# Description of the task:
Through the line that contains "16, 4: 299900102790894109592609979004795109", return the data below exactly, starting at its first line; leave the rest out.

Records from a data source
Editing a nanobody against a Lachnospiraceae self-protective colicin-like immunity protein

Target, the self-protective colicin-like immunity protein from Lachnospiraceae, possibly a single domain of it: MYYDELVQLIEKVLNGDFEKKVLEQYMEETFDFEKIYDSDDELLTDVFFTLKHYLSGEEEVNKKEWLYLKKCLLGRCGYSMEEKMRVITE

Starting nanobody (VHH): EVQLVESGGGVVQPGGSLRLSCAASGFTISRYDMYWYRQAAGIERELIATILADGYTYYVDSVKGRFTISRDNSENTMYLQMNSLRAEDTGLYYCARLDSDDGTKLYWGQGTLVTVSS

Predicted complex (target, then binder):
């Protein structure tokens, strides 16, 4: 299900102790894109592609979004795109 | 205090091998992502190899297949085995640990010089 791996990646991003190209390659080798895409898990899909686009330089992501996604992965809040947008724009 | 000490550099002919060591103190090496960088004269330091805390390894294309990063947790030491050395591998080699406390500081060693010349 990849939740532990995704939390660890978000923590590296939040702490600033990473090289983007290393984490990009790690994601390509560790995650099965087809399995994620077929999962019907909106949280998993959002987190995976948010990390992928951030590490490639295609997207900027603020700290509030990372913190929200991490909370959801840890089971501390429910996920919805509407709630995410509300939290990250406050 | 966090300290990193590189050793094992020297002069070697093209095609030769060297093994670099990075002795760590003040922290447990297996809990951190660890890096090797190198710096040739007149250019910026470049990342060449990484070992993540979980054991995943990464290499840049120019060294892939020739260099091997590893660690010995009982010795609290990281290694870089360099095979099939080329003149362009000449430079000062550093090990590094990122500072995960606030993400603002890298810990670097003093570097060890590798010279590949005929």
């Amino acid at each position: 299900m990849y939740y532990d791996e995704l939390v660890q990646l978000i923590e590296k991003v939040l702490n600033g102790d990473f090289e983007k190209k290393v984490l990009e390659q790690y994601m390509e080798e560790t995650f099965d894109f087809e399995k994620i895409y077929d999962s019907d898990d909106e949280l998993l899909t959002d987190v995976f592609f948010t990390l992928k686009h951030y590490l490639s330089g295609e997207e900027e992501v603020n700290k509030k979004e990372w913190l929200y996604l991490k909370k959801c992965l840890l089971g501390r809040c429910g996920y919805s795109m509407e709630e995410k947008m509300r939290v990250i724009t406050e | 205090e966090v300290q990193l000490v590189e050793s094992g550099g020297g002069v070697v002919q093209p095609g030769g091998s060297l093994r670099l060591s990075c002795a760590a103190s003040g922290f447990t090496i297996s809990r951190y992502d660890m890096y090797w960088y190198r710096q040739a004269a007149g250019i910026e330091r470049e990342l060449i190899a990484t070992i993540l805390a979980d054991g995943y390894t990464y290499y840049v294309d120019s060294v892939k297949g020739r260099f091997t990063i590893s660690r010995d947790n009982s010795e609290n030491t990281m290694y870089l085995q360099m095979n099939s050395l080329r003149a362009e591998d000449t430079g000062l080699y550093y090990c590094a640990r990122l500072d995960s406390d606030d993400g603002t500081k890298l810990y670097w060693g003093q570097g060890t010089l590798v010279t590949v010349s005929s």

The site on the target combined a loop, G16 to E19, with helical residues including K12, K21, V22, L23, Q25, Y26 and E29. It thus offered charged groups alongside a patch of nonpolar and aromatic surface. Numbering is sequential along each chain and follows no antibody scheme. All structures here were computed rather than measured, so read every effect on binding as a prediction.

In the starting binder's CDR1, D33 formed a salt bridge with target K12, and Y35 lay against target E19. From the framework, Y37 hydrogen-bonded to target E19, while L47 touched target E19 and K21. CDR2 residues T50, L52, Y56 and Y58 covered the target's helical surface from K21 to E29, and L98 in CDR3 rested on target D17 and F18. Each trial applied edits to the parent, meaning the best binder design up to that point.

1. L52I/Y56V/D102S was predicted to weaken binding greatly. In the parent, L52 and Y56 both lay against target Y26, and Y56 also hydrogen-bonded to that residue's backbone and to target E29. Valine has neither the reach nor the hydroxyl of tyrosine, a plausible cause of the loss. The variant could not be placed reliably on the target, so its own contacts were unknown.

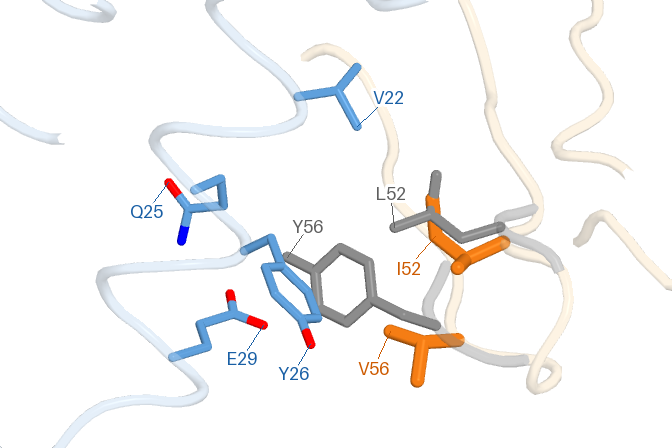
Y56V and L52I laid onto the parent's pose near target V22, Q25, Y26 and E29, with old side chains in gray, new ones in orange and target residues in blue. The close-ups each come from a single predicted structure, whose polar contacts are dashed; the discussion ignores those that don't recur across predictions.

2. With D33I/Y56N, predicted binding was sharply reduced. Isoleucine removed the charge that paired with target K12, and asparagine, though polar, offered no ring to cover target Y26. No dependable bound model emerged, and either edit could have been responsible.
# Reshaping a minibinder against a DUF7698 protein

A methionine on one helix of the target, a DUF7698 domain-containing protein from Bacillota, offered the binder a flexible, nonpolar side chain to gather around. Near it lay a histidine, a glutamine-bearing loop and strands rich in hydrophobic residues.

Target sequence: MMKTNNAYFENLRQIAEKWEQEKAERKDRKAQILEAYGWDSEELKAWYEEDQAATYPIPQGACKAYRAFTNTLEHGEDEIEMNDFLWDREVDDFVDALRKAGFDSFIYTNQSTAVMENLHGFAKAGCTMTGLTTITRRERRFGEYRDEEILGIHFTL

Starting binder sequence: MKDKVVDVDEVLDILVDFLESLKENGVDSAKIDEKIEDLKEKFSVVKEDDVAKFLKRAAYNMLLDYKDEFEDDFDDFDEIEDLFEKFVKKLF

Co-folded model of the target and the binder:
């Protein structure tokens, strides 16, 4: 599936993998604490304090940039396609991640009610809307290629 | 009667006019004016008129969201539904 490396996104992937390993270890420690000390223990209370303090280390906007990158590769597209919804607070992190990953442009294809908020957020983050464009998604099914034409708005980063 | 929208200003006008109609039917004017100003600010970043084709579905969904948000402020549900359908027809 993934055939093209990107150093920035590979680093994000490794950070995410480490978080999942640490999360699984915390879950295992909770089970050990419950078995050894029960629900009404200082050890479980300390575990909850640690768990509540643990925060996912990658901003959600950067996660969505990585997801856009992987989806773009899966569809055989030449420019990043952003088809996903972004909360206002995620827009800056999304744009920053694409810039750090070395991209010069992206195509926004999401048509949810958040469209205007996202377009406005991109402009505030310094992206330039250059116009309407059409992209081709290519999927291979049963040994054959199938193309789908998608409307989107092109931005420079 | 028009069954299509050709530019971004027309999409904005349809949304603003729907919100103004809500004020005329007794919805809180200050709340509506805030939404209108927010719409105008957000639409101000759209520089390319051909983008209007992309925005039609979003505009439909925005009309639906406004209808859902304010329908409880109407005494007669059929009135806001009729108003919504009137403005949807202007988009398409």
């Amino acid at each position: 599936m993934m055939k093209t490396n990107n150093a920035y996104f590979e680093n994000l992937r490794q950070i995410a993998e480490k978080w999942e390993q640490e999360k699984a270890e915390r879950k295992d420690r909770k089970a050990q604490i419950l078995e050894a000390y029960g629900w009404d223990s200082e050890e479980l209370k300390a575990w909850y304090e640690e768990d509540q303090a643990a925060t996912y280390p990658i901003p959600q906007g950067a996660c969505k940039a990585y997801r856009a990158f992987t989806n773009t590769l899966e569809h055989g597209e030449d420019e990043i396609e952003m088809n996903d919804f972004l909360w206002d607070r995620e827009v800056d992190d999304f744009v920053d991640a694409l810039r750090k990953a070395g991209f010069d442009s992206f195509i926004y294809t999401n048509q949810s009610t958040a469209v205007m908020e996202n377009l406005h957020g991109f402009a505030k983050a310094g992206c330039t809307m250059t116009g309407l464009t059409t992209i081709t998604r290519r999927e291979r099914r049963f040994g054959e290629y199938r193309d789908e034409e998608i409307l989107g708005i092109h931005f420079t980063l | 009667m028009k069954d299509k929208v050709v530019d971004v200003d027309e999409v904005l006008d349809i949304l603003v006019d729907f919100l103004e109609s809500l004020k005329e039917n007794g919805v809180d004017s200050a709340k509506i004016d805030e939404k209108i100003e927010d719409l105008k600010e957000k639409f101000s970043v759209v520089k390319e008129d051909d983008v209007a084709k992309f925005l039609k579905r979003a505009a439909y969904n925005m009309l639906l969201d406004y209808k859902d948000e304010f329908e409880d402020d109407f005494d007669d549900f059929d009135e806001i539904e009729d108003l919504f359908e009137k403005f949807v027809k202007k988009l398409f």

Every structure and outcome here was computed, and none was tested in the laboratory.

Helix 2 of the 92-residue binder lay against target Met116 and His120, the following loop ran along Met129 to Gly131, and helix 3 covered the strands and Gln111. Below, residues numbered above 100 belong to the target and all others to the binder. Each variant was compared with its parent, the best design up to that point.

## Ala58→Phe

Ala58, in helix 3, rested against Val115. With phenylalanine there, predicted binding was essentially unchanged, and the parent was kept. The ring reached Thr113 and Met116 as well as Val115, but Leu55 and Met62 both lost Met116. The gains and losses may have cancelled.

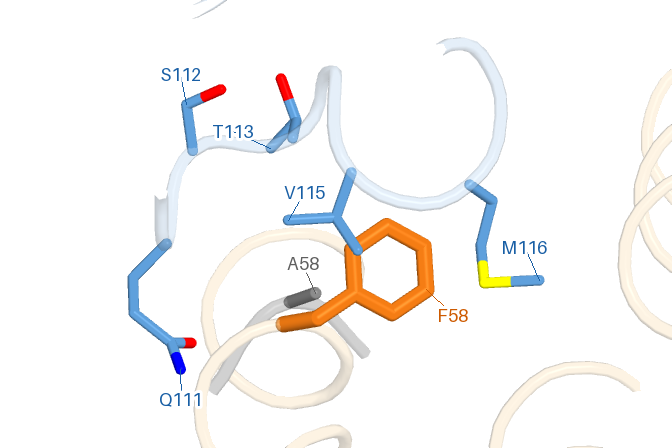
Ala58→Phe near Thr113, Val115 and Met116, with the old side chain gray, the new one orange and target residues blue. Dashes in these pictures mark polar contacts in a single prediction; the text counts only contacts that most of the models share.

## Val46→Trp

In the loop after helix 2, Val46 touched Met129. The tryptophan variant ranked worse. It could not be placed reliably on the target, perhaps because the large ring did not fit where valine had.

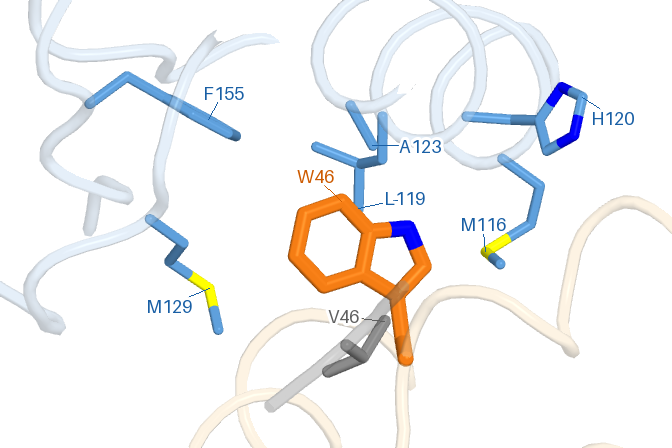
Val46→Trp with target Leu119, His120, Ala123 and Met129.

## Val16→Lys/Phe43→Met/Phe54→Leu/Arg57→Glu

# Result of the task:
Editing a nanobody against a Lachnospiraceae self-protective colicin-like immunity protein

Target, the self-protective colicin-like immunity protein from Lachnospiraceae, possibly a single domain of it: MYYDELVQLIEKVLNGDFEKKVLEQYMEETFDFEKIYDSDDELLTDVFFTLKHYLSGEEEVNKKEWLYLKKCLLGRCGYSMEEKMRVITE

Starting nanobody (VHH): EVQLVESGGGVVQPGGSLRLSCAASGFTISRYDMYWYRQAAGIERELIATILADGYTYYVDSVKGRFTISRDNSENTMYLQMNSLRAEDTGLYYCARLDSDDGTKLYWGQGTLVTVSS

Predicted complex (target, then binder):
């Protein structure tokens, strides 16, 4: 299900102790894109592609979004795109 | 205090091998992502190899297949085995640990010089 791996990646991003190209390659080798895409898990899909686009330089992501996604992965809040947008724009 | 000490550099002919060591103190090496960088004269330091805390390894294309990063947790030491050395591998080699406390500081060693010349 990849939740532990995704939390660890978000923590590296939040702490600033990473090289983007290393984490990009790690994601390509560790995650099965087809399995994620077929999962019907909106949280998993959002987190995976948010990390992928951030590490490639295609997207900027603020700290509030990372913190929200991490909370959801840890089971501390429910996920919805509407709630995410509300939290990250406050 | 966090300290990193590189050793094992020297002069070697093209095609030769060297093994670099990075002795760590003040922290447990297996809990951190660890890096090797190198710096040739007149250019910026470049990342060449990484070992993540979980054991995943990464290499840049120019060294892939020739260099091997590893660690010995009982010795609290990281290694870089360099095979099939080329003149362009000449430079000062550093090990590094990122500072995960606030993400603002890298810990670097003093570097060890590798010279590949005929």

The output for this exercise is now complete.